Exchanging information with police could also be useful

Use of body cams, facial recognition for retailer mulled after NZ attack

Suggestions to equip employees with body cams and utilising facial recognition technology have begun floating around in the wake of Friday's attack at an Auckland supermarket, leaving six people stabbed and suspect Ahamed Aathill Mohamed Samsudeen dead.

Retail NZ chief executive Greg Harford said retailers are more likely to increase the security presence in their stores following the incident, which could include the usage of high-surveillance technology.

"I think you might see businesses do that. You could see more of a security presence in stores and also things like facial recognition software, which I know some people aren't particularly fond of but is something that really helps to keep people safe," said Harford as quoted by Stuff.

According to the official, Retail NZ has also been working on measures to improve store securities even before the pandemic, and this included the use of body cams, a tool that can help restrain potential troublemakers.

"People do tend to be a little more restrained when they realise they're immediately on camera," the Retail NZ chief was quoted as saying by Radio New Zealand.

Harford said while the use of such tools is "not an ideal situation," retail managers need to ensure safety.

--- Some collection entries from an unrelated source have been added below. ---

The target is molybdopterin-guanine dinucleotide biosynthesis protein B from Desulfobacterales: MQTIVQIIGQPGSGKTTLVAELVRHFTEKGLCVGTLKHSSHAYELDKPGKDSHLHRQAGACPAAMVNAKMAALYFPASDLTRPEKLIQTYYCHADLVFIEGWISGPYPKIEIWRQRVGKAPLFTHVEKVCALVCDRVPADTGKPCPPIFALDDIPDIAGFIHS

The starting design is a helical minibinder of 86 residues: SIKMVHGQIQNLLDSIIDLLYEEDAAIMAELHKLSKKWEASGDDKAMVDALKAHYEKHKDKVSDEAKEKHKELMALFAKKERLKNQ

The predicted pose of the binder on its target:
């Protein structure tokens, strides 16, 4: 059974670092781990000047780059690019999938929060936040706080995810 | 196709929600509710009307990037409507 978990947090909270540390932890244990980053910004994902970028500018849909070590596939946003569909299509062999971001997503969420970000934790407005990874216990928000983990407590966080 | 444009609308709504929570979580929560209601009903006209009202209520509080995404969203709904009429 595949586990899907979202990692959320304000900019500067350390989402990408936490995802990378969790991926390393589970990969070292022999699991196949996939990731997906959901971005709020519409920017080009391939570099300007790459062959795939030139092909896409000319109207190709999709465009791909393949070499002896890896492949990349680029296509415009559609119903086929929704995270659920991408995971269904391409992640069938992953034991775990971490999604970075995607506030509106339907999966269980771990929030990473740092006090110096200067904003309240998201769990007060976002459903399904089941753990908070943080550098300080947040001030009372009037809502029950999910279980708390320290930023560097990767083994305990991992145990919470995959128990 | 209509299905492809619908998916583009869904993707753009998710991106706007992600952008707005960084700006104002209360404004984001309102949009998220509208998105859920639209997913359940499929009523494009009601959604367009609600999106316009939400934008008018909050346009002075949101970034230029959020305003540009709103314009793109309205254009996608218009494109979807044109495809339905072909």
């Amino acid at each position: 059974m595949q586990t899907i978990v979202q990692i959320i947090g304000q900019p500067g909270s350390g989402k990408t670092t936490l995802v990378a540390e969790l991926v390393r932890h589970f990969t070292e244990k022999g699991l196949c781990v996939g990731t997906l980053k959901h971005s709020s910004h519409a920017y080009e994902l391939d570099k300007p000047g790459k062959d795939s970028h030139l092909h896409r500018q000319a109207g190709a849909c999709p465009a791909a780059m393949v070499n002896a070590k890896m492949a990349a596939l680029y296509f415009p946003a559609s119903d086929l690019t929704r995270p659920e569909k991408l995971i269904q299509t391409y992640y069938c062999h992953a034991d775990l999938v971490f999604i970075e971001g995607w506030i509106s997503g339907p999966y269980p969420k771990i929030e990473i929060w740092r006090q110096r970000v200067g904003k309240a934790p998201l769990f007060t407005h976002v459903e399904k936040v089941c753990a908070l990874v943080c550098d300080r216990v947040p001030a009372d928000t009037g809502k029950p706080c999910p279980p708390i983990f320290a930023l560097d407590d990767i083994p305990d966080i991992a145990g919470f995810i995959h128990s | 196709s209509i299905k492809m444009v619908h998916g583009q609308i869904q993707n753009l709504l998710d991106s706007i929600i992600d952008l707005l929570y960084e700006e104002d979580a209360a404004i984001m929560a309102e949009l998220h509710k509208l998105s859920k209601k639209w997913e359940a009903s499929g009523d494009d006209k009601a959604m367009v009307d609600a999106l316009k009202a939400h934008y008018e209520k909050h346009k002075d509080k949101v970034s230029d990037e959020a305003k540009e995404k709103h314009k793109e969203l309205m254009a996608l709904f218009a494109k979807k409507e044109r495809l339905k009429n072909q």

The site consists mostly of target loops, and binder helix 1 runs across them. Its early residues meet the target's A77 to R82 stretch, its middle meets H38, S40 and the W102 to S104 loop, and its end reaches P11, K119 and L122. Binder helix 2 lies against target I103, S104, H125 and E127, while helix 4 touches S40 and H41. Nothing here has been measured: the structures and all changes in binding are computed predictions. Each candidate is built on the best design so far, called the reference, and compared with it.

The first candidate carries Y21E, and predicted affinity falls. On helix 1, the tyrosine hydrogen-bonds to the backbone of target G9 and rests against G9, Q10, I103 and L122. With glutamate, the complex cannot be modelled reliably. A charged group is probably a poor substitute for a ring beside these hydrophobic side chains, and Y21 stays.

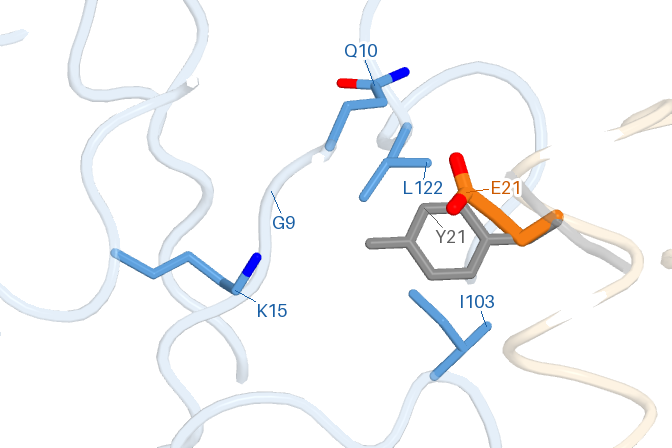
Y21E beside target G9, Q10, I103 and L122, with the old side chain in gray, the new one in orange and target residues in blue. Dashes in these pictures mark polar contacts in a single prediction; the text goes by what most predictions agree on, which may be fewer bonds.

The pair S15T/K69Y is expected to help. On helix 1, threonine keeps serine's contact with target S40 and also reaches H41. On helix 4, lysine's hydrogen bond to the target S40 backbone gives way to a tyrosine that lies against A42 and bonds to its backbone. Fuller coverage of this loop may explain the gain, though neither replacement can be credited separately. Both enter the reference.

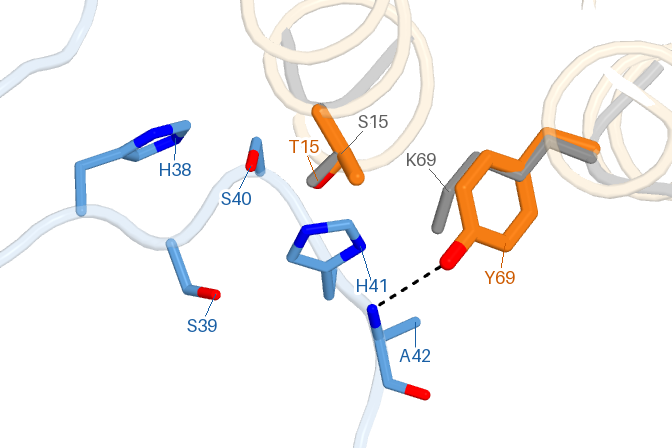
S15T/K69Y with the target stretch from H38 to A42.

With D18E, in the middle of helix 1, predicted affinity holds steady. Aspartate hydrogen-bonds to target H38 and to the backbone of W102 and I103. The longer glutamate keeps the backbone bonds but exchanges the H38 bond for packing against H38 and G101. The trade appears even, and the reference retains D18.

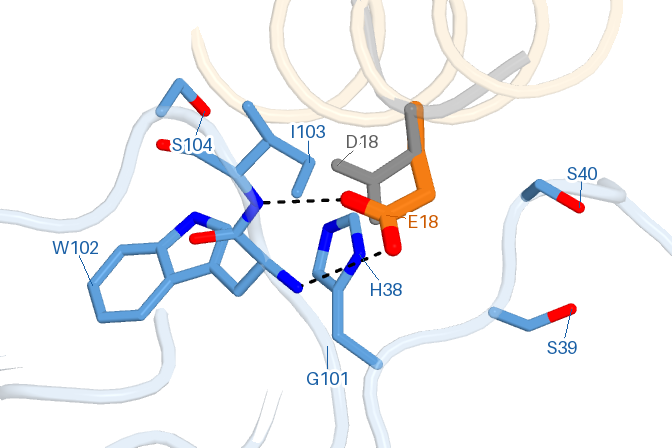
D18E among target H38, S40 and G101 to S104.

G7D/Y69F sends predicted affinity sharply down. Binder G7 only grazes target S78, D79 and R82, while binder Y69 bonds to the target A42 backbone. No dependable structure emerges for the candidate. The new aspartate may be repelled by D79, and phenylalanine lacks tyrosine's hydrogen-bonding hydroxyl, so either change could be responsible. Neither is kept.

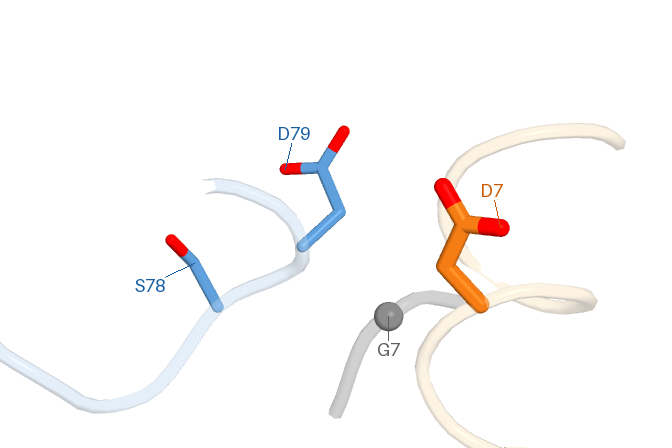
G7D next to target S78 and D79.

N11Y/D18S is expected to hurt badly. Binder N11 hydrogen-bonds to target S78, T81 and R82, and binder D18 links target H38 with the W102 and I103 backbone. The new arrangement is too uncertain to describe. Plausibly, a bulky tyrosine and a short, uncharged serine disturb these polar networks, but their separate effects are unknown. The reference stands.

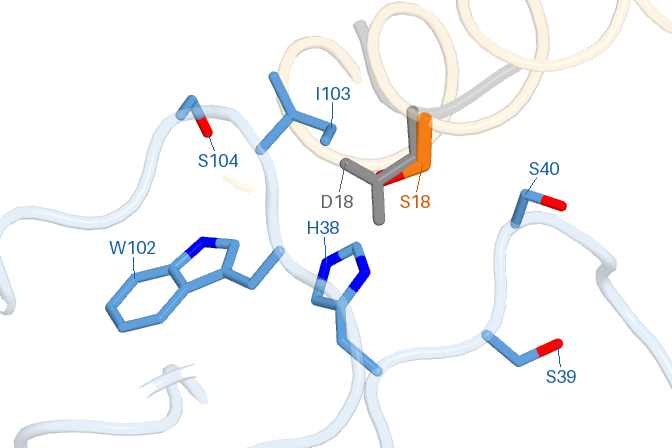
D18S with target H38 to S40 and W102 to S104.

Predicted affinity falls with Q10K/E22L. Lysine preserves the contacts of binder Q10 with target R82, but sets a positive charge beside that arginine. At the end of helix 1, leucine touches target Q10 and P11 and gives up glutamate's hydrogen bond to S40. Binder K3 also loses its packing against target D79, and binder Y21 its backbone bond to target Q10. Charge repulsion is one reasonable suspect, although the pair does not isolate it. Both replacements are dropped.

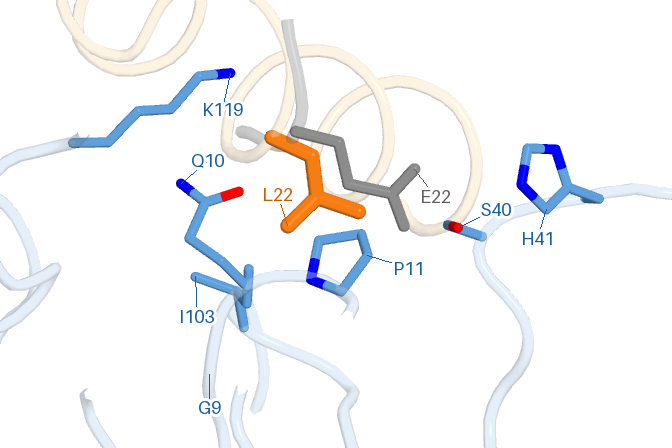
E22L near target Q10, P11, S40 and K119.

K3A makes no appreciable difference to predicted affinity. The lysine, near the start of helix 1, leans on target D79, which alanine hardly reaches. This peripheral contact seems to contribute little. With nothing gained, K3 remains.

Read more: Woolworths trials body cam for employees

Given that such high-tech surveillance tech are not immediately available, especially for smaller businesses, Harford suggested the simpler alternative of exchanging information with retailers and police. He also suggested making security staff more visible, similar to the First Union's recommendation to have other staff members working with them.

"The one thing that still comes out on top, and that people always say, is what makes them feel safe is having other staff around," said Tali Williams as quoted by Stuff. She is the retail organiser of First Union, which represents retail workers.

The terror attack on Friday left the targeted supermarket staff stunned, according to its general manager of safety in an interview with RNZ. The incident prompted the store to "temporarily remove all knives and scissors" from its shelves while they discuss whether to continue selling such items.

"This is in no way a reflection on our customers, but an act of support for our team. We want all of our team to feel safe when they come to work," it said in a statement on Saturday.